Da programação inscrita no PIDDAC 2005 destaca-se, absorvendo 18% do financiamento total, a que se insere no Eixo 3 do Quadro Comunitário de Apoio III, especialmente direccionada para as infra-estruturas de transporte e ambiente. Os apoios ao sector produtivo, inseridos no Eixo 2 do Quadro, apresenta peso ligeiramente inferior (17%). Ao Eixo 1, direccionado para a qualificação e o emprego dos Portugueses destina-se 11% do financiamento afecto ao PIDDAC 2005 e as intervenções a concretizar no contexto do Eixo 4, vocacionado para o desenvolvimento das regiões, absorverão 16% dos recursos financeiros inscritos.
(ver gráfico no documento original)
O PIDDAC 2005 apresenta-se estruturado em 26 programas orçamentais, 67 medidas, 2215 projectos e 2997 subprojectos.
Onze programas orçamentais (Sociedade da Informação e Governo Electrónico, Investigação Científica e Tecnológica, Formação Profissional, Justiça, Ensino Básico e Secundário, Saúde, Desenvolvimento Local, Urbano e regional, Ambiente e Recursos Naturais, Cultura, Agricultura e Desenvolvimento Rural, Transportes e Modernização e Internacionalização da Economia) apresentam individualmente uma despesa igual ou superior a 100 milhões de euros em 2005.
PIDDAC 2005
PROGRAMAS ORÇAMENTAIS
Dimensão financeira
(ver quadro no documento original)
Apenas quatro destes programas (Transportes, Modernização e Internacionalização da Economia, Agricultura e Sociedade da Informação e Governo Electrónico) perfazem um investimento correspondente a cerca de 72% do total do PIDDAC 2005.
(ver gráfico no documento original)
O programa orçamental Transportes é o de maior relevância financeira, envolvendo um montante de despesa superior a 2750 milhões de euros (42% do total do PIDDAC). Seguem-se em importância, com um investimento de cerca de 900 milhões de euros, o Programa Modernização e Internacionalização da Economia (14% do total do PIDDAC), o Programa Agricultura (11%). Destacam-se ainda os programas Sociedade da Informação e Governo Electrónico, com 6% e Investigação Científica e Tecnológica, com 4,5%.

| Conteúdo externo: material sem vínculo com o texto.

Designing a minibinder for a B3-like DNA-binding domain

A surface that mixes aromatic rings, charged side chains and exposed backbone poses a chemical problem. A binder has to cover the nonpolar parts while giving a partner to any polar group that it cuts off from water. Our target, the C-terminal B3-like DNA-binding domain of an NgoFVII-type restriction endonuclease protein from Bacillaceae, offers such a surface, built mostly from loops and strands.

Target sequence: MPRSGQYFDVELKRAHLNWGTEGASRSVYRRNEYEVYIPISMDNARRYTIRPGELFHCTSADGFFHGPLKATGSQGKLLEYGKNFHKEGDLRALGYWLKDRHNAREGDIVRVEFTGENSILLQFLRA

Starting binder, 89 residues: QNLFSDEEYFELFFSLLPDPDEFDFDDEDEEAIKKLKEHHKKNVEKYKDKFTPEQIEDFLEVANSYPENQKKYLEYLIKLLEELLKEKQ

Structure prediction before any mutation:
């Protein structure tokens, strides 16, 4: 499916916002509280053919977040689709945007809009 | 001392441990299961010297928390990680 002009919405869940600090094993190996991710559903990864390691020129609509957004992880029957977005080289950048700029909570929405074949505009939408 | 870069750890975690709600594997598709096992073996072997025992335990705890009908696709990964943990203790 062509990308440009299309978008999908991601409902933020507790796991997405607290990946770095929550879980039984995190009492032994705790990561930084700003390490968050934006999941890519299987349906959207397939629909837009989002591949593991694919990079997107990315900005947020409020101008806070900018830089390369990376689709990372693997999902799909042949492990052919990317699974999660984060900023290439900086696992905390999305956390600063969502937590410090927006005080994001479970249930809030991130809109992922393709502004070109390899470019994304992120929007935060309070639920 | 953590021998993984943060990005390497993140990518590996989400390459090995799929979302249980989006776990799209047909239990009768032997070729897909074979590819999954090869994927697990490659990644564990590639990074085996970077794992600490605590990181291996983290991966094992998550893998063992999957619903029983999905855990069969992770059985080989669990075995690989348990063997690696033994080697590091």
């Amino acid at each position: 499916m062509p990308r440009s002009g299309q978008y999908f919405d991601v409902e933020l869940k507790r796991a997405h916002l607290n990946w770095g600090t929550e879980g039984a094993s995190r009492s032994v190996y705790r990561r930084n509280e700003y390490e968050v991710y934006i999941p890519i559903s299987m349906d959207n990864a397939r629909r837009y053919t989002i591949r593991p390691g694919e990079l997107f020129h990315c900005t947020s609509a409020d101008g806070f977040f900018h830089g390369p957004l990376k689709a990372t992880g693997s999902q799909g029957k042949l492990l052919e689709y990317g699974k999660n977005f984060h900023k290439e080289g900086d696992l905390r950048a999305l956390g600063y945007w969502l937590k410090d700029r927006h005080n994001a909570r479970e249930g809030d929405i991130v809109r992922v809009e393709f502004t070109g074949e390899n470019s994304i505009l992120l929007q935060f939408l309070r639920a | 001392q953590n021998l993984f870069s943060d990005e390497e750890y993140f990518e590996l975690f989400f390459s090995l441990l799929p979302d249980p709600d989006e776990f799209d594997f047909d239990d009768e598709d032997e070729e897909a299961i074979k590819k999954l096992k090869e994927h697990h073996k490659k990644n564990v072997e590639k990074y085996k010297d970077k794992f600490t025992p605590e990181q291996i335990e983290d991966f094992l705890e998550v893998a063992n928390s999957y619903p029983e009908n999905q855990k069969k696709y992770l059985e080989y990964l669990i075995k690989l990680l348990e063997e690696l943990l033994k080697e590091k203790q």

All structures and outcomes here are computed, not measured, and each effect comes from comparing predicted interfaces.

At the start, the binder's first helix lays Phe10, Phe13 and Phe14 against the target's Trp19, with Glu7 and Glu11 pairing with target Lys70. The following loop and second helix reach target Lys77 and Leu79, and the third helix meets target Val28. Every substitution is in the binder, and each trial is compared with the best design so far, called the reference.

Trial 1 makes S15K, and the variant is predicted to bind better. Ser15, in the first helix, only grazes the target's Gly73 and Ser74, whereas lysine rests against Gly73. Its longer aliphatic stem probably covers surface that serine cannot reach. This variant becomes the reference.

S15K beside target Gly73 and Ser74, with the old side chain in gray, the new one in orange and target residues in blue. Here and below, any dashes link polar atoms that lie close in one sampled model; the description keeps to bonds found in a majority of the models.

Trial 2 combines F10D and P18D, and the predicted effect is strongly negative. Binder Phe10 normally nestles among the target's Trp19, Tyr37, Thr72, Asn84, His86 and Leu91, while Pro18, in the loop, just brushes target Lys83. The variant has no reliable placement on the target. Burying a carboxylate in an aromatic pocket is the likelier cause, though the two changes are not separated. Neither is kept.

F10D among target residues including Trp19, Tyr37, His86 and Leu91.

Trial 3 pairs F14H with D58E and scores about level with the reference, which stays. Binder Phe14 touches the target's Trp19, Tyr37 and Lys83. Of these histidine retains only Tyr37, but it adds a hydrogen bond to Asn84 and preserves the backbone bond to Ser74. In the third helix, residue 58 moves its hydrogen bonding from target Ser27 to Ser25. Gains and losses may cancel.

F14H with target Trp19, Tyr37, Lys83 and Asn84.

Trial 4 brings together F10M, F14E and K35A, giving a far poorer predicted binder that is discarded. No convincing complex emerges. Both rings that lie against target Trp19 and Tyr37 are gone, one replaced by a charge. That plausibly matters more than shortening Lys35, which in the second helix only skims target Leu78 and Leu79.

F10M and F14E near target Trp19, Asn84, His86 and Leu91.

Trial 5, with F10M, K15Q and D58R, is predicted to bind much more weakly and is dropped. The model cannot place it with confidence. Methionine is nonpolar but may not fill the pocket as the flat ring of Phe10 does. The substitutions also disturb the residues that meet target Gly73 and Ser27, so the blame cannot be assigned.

(ver gráfico no documento original)
Nos programas Modernização e Internacionalização da Economia, Gestão e Controlo do QCA, Pescas, Agricultura e Desenvolvimento Rural, Serviços e Equipamentos Sociais e Saúde, o peso do financiamento Comunitário ultrapassa 50%.
PIDDAC 2005
PROGRAMAS ORÇAMENTAIS
Peso do financiamento comunitário
(ver quadro no documento original)
PIDDAC 2005
(ver quadro no documento original)
Os fundos estruturais constituem financiamento relevante em especial no que se refere ao investimento executado no âmbito dos ministérios directamente relacionados com a execução da programação do QCA III, destacando-se em especial os associados aos incentivos ao sector produtivo.
PIDDAC 2005
MINISTÉRIOS
Peso do financiamento comunitário
(ver quadro no documento original)
De facto, do total de financiamento comunitário previsto no âmbito do PIDDAC 2005, 46% beneficiarão intervenções a executar pelos Ministérios das Actividades Económicas e do Trabalho e da Agricultura, Pescas e Florestas; salienta-se ainda o volume de fundos comunitários subjacente à programação dos Ministérios das Obras Públicas, Transportes e Comunicações (29%) e da Ciência, Investigação e Ensino Superior (5%).